For the assessment of transgene expression, 1 × 106 HeLa cells were infected with TVH using 4 Inf.U per cell overnight. To assess TVH encoded antigen loading into HLA, THP-1 derived macrophages cultured in 100 mm2 cell culture dishes were infected using 4 Inf.U per cell. To address TVH induced activation and maturation of DCs, monocyte-derived DCs from healthy donors were infected overnight with TVH at the indicated Inf.U. Supernatants were collected afterwards for cytokine/chemokine analysis. To address the activation of human PBMCs, cells were infected with TVH using 0.5 Inf.U per cell overnight. 3.75 µg/ml Concanavalin A (ConA, Sigma-Aldrich) was used as positive control. Supernatants were collected afterwards for cytokine/chemokine analysis. All cells were further processed for flow cytometry analysis.

NK cell effector target killing assay

To address NK cell killing, PBMCs were infected with TVH or activated with ConA as described above. NK cells were magnetically sorted using MojoSort Human NK Cell Isolation Kit according to manufacturer´s instructions (Biolegend). K562 target cells were fluorescently labelled using Cell Proliferation Dye 670 (CPD670). Effector and target cells were co-cultured in 96 well plates at a ratio of 1:1 overnight in an incubator at 37 °C and 5% CO2. Next day, cells were harvested and analyzed by flow cytometry.
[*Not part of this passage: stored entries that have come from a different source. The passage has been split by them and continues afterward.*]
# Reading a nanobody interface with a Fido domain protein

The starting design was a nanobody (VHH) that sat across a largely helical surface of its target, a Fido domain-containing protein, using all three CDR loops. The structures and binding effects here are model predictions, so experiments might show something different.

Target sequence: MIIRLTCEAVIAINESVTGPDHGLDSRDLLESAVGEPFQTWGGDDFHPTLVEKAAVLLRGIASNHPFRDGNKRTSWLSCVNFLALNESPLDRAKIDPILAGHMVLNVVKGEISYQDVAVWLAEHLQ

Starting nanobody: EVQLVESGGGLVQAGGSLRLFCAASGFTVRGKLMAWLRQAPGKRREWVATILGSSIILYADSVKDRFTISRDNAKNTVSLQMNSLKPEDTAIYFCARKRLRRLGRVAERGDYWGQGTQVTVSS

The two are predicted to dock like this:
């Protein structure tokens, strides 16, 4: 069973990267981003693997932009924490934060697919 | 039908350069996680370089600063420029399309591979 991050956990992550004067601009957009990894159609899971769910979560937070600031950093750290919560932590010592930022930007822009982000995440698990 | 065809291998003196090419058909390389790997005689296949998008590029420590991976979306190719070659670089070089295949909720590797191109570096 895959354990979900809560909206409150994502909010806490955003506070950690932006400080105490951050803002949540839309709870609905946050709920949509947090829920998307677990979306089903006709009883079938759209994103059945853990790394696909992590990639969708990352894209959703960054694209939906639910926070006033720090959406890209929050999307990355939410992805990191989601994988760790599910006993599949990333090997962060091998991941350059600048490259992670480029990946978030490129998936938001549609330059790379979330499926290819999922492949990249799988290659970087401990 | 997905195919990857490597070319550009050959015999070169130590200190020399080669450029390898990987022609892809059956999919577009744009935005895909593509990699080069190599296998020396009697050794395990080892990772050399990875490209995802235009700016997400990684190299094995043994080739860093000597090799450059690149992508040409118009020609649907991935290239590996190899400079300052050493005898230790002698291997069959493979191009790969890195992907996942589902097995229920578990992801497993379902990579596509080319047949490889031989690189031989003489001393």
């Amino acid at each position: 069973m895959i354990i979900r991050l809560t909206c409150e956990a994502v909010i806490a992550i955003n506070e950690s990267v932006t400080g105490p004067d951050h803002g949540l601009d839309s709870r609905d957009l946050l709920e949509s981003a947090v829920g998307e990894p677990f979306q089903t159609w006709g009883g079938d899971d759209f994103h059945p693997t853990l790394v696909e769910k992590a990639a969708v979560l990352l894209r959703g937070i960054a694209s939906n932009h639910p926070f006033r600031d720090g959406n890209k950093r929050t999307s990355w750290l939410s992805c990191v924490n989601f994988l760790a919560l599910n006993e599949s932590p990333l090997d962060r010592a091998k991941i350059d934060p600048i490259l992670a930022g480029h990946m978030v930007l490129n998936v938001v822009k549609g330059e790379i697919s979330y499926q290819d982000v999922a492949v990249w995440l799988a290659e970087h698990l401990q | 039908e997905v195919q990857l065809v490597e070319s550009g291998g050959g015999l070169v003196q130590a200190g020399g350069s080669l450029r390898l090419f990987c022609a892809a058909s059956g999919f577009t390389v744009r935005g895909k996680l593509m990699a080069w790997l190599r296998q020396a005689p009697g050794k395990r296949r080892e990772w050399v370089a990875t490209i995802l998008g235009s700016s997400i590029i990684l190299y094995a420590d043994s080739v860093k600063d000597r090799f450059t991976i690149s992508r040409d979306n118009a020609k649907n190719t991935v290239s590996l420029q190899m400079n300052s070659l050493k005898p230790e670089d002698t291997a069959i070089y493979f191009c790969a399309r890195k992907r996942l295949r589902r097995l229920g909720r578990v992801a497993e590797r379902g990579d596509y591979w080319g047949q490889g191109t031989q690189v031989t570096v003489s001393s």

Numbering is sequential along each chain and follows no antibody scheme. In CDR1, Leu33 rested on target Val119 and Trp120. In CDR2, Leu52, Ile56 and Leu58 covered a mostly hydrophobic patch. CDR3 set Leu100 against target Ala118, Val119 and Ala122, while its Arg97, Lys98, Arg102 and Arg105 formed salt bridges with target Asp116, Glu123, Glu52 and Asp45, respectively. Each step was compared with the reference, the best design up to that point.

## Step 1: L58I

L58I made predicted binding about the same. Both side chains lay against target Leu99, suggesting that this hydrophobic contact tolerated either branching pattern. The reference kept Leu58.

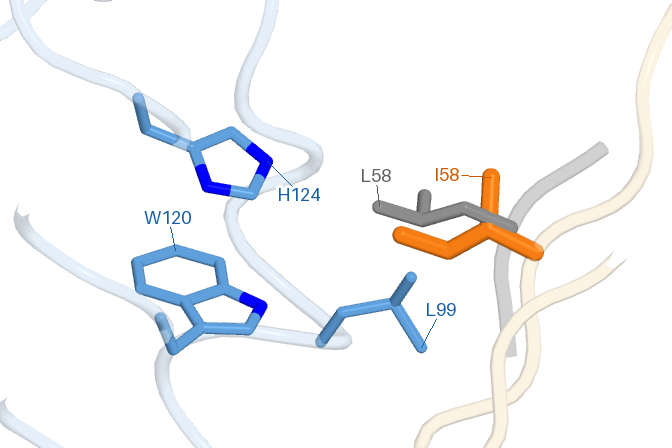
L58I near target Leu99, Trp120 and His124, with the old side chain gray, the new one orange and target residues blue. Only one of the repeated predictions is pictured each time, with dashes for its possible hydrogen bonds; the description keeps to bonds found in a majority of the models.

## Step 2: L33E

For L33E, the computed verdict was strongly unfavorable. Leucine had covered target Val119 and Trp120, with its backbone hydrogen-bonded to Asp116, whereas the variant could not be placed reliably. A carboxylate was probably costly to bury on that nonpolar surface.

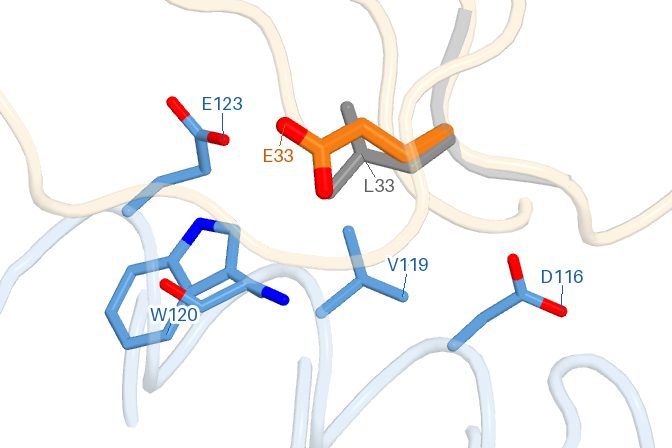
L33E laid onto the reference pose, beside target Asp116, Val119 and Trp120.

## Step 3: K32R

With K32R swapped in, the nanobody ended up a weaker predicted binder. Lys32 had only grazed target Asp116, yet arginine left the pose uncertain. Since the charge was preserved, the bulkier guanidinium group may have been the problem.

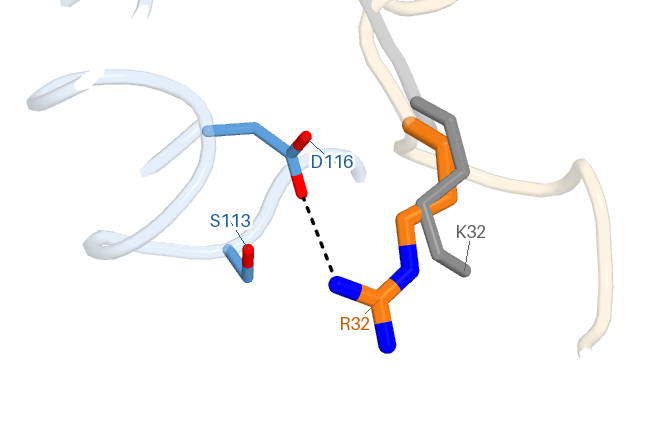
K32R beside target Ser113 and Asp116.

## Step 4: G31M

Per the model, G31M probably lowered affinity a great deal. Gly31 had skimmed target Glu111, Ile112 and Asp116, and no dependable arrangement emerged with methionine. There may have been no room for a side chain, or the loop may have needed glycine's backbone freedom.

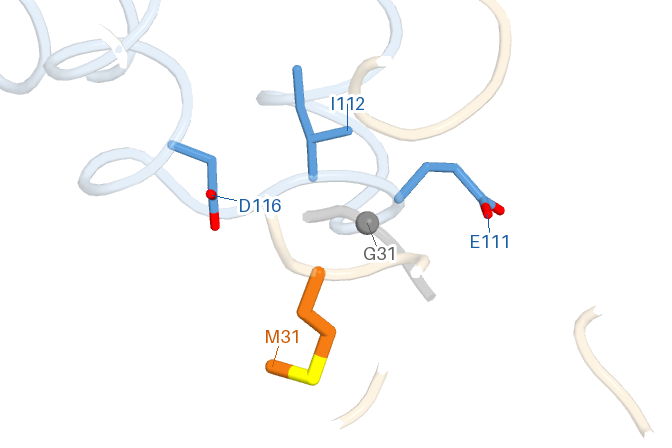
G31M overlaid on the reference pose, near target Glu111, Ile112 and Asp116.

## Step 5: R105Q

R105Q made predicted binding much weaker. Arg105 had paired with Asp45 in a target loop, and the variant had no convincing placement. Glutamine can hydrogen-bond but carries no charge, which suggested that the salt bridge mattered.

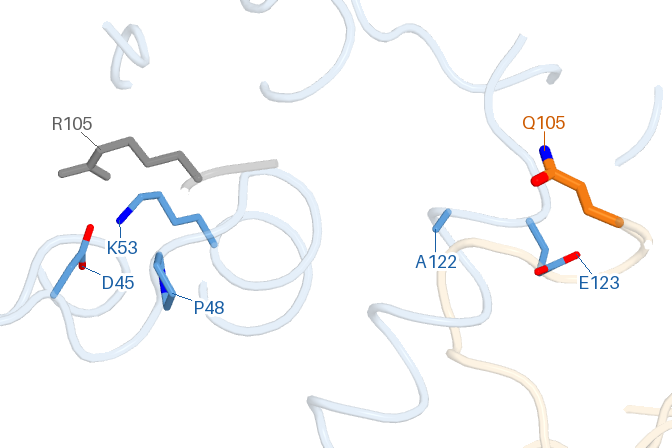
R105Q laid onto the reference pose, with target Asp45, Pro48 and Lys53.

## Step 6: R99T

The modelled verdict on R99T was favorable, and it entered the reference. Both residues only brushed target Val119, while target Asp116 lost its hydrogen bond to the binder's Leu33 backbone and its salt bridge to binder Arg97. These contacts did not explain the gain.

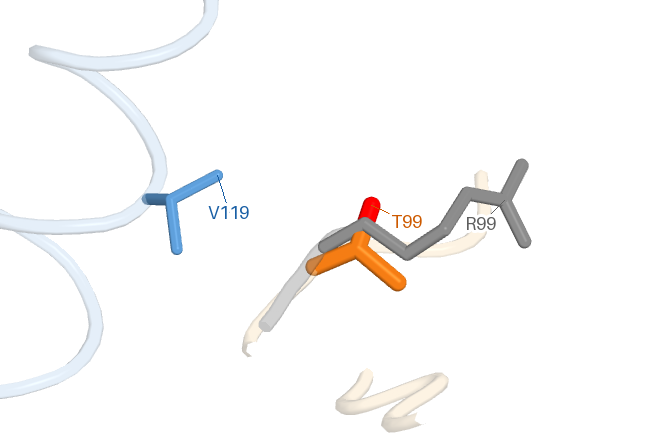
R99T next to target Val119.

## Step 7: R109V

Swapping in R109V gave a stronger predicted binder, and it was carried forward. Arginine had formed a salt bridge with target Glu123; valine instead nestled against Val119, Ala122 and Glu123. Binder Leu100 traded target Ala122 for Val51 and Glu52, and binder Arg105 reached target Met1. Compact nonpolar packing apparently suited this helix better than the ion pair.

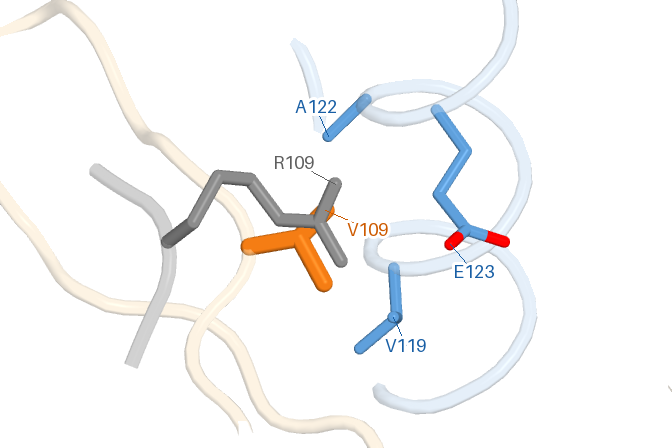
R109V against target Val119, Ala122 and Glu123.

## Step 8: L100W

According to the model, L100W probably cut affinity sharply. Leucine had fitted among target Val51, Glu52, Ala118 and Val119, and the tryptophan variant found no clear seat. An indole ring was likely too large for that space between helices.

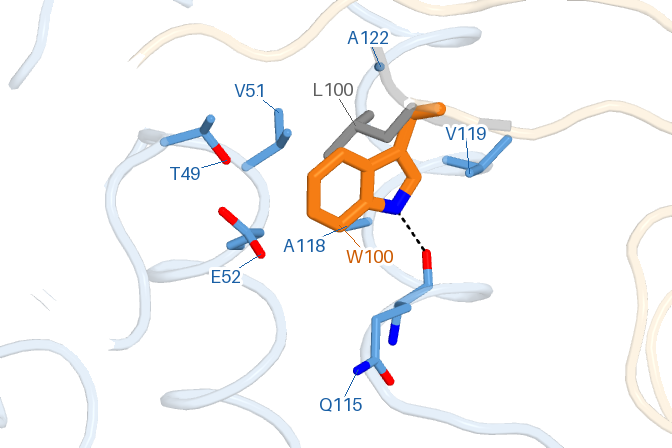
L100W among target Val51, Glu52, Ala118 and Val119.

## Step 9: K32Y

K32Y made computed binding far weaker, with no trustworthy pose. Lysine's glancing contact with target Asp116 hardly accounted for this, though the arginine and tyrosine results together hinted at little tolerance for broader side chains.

NHP repeat dose toxicity study

Toxicity of TAEK-VAC-HerBy, following three intravenous bolus administrations of two different doses (Low = 1 × 109 Inf.U; High = 6.75 × 109 Inf.U) to cynomolgus monkeys (n = 5 males and 5 females) was assessed in 3-week intervals (vaccine administrations at Day 1, 22, 43). As control tris-buffered saline (TBS) was used. An assessment of delayed onset toxicity and/or reversibility of toxicity was made during a 4-week recovery period (study final at Day 71). Assessment of toxicity was based on clinical observations, body weights, body temperature, food consumption, assessment of feces consistency, ophthalmology, electrocardiography, and clinical and anatomic pathology evaluations. Complete necropsies were performed on all animals, with a recording of macroscopic abnormalities for all tissues. Organ weights and microscopic examinations were conducted.

Blood specimens were collected predose and on Days 2, 24, and 45, and before dosing on Days 22 and 43, as well as on Days 50 and 71 for the recovery group only for hematology, coagulation and clinical chemistry. Urine samples (after approximately 2 h without food) were collected from all animals once during the predose phase and on Days 4, 8, 25, 43, and 46 of the dosing phase and from all surviving animals during the last week of the recovery phase.

Statistical analysis

Statistical analyses were performed as described in the figure legends using GraphPad Prism version 8.4.3 for Windows (GraphPad Software, La Jolla, CA). For immunological data, data shown are the Mean and Standard Error of the Mean (SEM). Analysis of variance (one or two-way ANOVA) with multiple comparisons tests were used to determine statistical significance between treatment groups.